■ **ACTION ITEM**:
All lines in the data that hold the word "from" need copying.

──────── MATERIAL FOR THIS TASK

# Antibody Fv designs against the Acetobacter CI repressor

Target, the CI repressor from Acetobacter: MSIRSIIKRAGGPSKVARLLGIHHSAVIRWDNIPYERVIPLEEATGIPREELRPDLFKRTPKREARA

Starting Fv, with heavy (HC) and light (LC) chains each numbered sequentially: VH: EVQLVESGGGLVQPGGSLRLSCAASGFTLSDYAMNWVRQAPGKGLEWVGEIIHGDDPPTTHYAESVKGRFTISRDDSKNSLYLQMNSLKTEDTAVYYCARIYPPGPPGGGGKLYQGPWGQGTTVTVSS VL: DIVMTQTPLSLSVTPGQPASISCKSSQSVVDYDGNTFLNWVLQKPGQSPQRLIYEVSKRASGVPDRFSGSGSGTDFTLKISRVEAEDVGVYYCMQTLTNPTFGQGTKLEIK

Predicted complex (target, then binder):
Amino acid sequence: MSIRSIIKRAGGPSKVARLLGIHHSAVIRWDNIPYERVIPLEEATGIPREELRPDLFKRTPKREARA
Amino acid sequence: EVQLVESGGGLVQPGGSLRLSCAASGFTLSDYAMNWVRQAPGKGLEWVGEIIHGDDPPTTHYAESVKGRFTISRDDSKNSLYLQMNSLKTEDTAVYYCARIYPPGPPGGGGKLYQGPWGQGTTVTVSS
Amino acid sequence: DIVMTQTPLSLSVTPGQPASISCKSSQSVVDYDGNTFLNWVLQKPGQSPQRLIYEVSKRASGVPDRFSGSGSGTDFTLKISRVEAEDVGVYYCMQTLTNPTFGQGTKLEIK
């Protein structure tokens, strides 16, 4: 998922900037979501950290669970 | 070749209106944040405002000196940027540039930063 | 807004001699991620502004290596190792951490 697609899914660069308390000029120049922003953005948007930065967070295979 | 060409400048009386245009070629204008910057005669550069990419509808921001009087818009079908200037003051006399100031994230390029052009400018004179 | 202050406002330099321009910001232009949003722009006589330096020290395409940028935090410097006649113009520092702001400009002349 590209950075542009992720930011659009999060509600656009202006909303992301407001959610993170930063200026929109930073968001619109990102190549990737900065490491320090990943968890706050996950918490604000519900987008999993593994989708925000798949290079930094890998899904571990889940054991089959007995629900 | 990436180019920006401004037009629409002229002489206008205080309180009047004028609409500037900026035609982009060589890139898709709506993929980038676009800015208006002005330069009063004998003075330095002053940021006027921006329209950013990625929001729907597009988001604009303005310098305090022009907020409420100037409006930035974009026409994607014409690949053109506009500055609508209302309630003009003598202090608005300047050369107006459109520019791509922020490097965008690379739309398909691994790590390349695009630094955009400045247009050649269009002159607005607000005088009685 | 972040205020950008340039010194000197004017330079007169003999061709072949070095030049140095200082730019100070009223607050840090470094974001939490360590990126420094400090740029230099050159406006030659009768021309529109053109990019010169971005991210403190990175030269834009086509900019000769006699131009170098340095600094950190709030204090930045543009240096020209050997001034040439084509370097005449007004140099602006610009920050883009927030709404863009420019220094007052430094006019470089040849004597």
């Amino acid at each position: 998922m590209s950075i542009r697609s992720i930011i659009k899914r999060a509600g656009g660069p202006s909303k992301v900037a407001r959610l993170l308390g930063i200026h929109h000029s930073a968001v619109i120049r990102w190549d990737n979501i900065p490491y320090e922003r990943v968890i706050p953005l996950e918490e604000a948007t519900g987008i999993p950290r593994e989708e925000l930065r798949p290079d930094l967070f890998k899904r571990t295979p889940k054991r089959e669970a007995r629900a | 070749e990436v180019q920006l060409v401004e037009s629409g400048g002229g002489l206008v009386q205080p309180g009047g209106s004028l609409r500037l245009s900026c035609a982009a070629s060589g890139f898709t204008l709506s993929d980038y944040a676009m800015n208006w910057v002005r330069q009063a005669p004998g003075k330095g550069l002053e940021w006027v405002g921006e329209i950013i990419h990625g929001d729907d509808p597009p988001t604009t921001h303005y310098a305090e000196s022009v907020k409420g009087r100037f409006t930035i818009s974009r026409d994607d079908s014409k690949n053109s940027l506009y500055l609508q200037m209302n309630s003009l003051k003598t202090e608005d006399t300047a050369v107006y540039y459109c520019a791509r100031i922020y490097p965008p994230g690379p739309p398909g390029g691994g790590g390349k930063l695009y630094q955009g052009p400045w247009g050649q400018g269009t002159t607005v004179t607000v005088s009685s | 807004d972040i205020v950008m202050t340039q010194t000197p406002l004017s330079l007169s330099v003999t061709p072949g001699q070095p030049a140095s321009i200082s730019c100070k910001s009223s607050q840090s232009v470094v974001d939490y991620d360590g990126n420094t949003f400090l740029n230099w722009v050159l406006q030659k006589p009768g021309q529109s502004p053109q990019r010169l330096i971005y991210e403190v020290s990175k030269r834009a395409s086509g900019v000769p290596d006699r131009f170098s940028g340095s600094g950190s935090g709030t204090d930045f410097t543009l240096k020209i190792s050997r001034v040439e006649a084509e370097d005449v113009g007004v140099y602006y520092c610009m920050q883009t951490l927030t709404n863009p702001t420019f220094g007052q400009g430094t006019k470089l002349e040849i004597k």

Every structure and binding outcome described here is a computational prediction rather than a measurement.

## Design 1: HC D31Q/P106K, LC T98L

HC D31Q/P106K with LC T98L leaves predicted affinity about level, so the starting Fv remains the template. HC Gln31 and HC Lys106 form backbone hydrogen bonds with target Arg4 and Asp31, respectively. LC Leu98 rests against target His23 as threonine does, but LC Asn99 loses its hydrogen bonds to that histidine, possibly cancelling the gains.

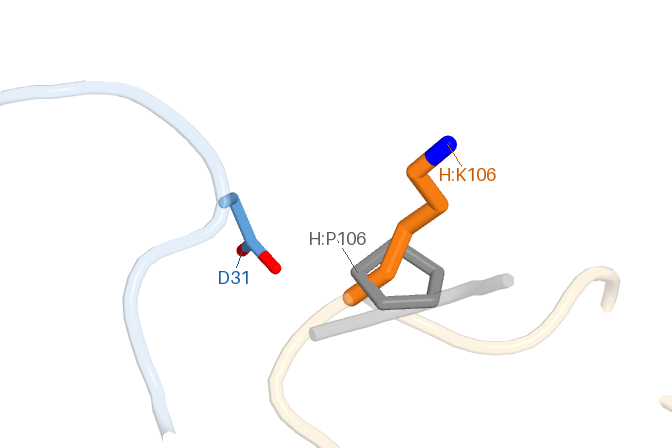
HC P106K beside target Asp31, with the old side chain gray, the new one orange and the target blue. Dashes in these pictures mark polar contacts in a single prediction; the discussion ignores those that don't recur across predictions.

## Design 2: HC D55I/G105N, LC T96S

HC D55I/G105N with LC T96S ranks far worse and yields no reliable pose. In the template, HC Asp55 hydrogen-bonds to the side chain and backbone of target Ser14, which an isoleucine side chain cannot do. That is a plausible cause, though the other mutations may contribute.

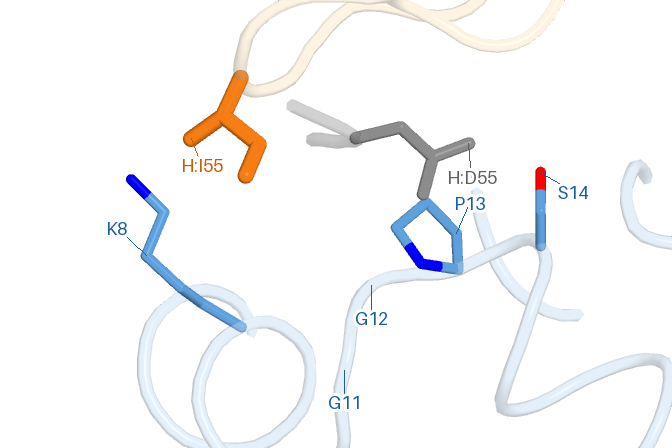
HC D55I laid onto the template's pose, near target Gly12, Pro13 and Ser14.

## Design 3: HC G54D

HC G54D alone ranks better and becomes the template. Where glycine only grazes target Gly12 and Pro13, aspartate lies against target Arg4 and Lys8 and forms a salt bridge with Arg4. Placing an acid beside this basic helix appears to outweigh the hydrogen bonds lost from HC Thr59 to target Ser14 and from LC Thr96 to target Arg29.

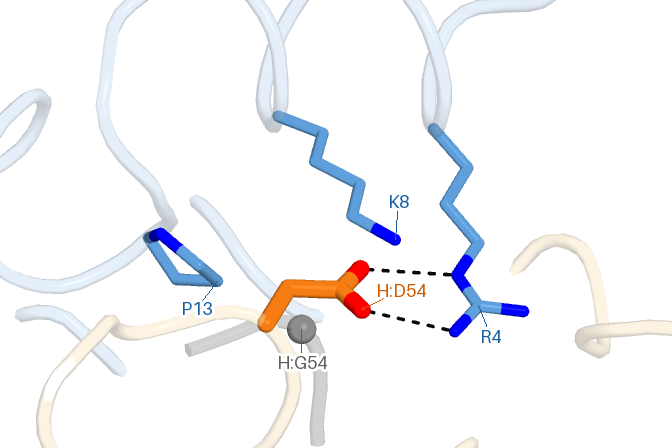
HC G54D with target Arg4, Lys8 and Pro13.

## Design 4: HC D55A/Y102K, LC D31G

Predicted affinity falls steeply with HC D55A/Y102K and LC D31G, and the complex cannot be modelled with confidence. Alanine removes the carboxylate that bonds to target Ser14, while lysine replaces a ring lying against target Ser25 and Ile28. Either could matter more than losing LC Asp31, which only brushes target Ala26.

────────────────

■ **PROBLEM SOLUTION**:
Target, the CI repressor from Acetobacter: MSIRSIIKRAGGPSKVARLLGIHHSAVIRWDNIPYERVIPLEEATGIPREELRPDLFKRTPKREARA
HC G54D alone ranks better and becomes the template. Where glycine only grazes target Gly12 and Pro13, aspartate lies against target Arg4 and Lys8 and forms a salt bridge with Arg4. Placing an acid beside this basic helix appears to outweigh the hydrogen bonds lost from HC Thr59 to target Ser14 and from LC Thr96 to target Arg29.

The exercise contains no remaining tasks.